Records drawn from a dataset
------------------------------
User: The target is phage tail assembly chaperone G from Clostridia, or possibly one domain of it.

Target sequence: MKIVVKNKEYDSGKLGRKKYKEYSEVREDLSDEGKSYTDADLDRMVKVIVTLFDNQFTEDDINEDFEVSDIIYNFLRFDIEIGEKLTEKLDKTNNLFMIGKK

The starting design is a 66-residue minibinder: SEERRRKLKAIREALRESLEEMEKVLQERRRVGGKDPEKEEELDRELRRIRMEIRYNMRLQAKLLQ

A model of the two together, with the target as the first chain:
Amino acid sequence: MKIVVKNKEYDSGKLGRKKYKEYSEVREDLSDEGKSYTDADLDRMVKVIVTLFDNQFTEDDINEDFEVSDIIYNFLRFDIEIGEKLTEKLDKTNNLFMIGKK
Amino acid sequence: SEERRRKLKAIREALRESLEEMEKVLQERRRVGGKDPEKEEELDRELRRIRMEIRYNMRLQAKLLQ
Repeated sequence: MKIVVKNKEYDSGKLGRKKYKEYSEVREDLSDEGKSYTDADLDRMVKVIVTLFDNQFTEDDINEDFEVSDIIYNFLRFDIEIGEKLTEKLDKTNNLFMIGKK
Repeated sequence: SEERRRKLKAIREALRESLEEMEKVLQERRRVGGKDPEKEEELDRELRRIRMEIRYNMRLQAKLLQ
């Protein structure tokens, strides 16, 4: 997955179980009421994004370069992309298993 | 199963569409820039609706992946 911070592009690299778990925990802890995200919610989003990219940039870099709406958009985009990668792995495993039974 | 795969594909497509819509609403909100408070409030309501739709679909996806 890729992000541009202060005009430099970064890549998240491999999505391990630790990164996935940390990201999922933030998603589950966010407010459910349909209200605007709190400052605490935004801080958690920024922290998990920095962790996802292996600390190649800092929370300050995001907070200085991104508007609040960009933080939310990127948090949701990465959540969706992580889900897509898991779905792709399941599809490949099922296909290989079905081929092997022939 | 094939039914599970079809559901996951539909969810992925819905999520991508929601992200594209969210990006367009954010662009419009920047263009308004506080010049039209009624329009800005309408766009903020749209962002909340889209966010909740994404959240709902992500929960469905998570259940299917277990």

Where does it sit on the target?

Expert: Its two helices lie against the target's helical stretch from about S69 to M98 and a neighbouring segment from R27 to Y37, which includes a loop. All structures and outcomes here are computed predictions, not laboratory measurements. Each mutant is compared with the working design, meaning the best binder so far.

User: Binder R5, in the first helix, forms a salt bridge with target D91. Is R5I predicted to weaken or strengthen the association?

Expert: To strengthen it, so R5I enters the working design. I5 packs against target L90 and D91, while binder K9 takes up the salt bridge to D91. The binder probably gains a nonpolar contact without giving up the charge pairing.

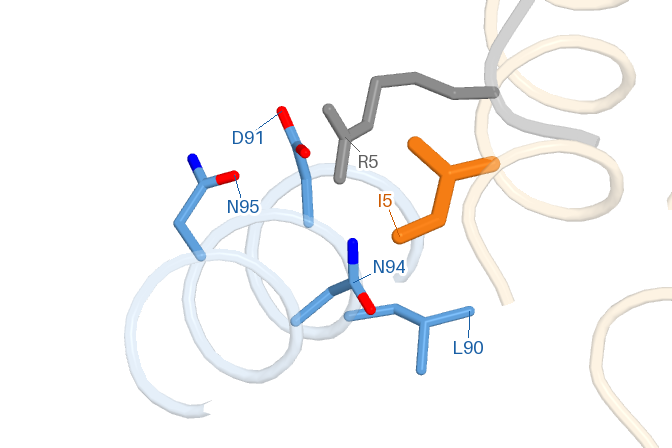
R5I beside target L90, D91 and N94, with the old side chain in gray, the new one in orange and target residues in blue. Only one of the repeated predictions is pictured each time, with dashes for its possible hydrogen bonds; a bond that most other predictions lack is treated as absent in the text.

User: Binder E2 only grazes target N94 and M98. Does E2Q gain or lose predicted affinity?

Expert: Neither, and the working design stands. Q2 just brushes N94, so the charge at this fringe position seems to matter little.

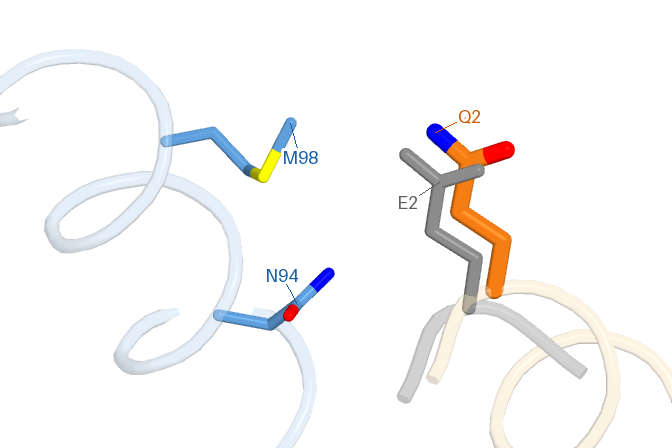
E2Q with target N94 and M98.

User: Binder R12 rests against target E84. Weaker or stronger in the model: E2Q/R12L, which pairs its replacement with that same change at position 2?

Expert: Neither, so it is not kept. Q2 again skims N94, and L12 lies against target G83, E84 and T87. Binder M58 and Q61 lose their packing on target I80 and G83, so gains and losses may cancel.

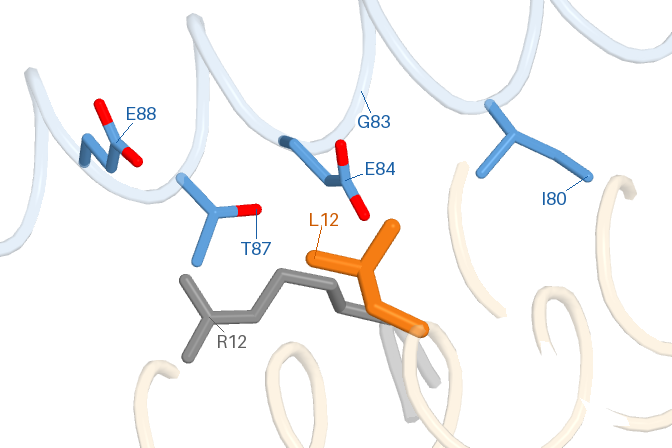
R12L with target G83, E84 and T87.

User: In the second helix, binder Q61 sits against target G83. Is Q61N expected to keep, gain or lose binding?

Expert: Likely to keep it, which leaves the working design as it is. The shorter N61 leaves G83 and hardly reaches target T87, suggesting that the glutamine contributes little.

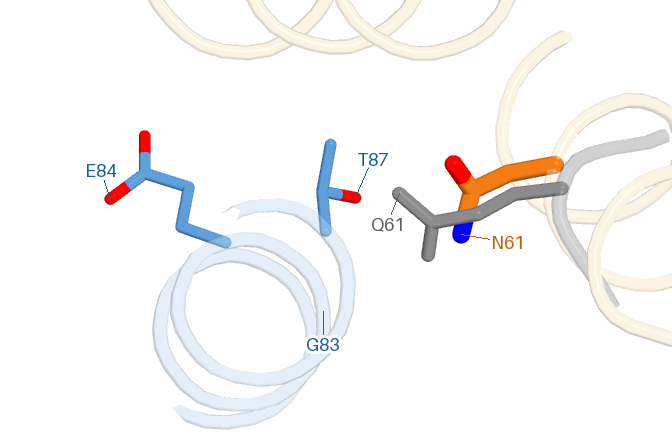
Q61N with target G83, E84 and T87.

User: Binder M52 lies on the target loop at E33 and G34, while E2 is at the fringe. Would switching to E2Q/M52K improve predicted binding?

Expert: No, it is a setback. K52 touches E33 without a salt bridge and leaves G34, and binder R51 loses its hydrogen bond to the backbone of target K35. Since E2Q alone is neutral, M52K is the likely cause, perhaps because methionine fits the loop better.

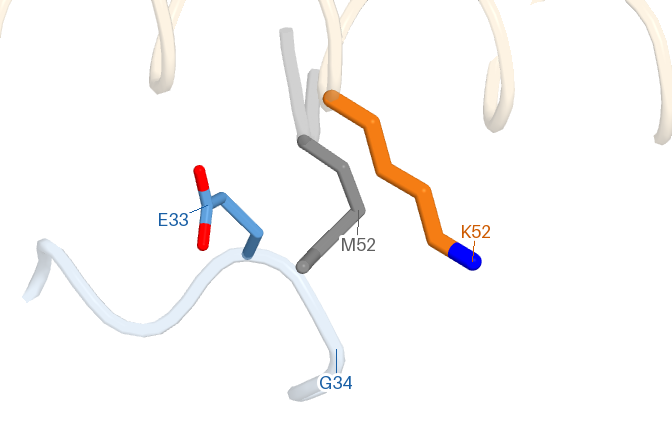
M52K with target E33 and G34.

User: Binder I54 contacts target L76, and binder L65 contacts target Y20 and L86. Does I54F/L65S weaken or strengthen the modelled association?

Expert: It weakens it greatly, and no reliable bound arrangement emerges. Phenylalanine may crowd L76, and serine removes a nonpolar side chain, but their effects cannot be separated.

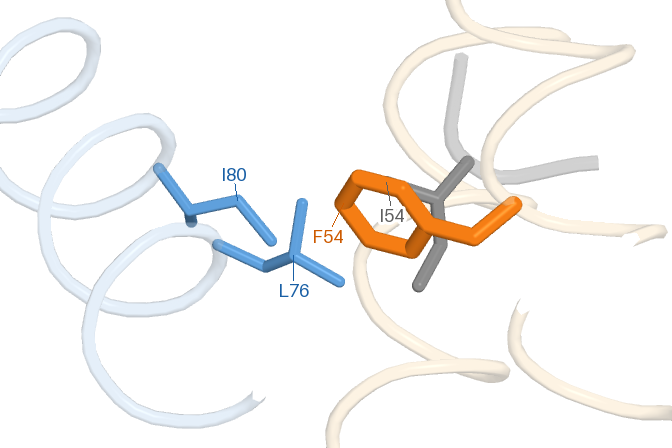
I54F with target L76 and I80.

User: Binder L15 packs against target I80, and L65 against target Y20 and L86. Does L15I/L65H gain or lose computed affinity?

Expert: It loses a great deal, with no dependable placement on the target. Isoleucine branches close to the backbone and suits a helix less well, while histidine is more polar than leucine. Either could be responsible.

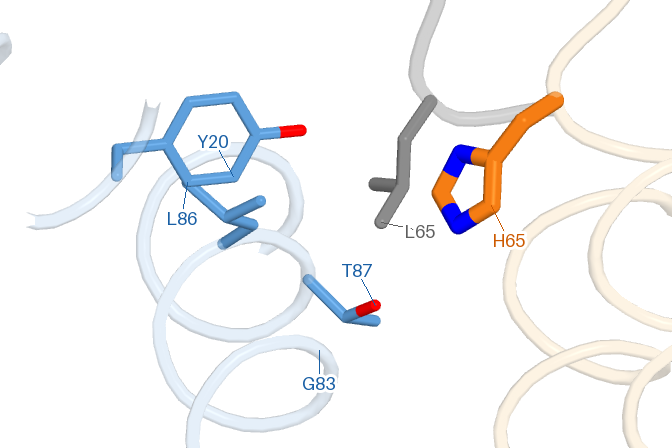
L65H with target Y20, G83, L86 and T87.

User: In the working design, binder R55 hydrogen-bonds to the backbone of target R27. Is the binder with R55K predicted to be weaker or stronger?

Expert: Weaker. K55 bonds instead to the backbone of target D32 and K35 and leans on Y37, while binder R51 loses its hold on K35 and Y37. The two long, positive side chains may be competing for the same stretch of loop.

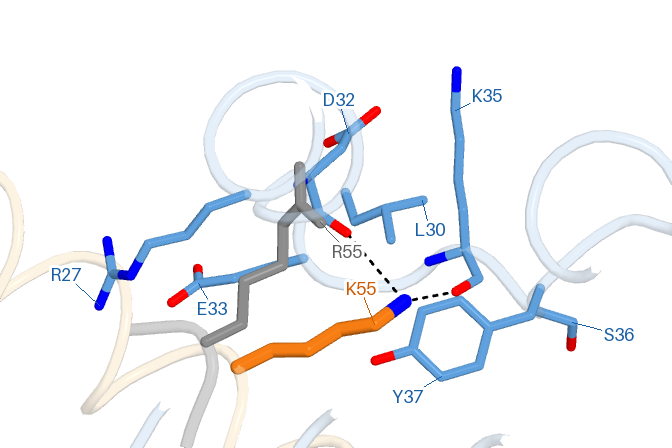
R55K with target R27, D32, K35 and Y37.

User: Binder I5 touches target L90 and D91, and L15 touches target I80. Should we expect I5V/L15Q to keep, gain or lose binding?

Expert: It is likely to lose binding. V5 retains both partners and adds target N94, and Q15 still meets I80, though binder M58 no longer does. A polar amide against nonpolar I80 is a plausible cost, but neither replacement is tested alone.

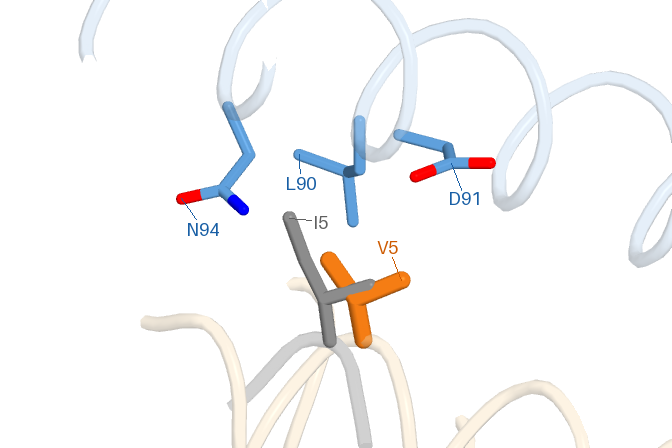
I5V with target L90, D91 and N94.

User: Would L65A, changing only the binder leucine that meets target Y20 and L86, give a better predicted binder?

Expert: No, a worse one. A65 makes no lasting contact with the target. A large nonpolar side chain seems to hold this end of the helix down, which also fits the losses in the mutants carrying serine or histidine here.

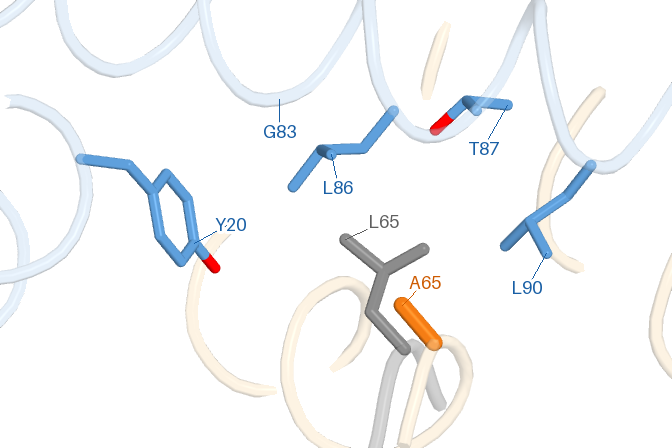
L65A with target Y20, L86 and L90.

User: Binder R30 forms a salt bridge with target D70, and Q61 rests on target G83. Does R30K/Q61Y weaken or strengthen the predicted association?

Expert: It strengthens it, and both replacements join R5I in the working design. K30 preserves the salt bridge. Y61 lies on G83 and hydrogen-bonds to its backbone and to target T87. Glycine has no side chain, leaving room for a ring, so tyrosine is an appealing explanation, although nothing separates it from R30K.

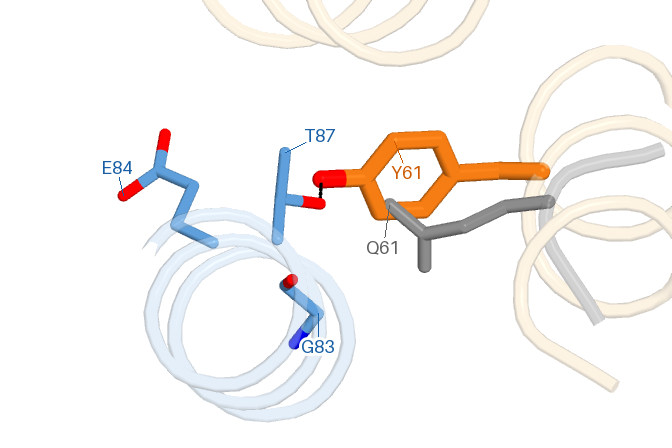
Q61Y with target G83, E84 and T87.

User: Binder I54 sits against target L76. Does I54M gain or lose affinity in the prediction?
------------------------------
• Prompt
Filter the entries above and return only the lines holding "first".

• Response
A model of the two together, with the target as the first chain:
User: Binder R5, in the first helix, forms a salt bridge with target D91. Is R5I predicted to weaken or strengthen the association?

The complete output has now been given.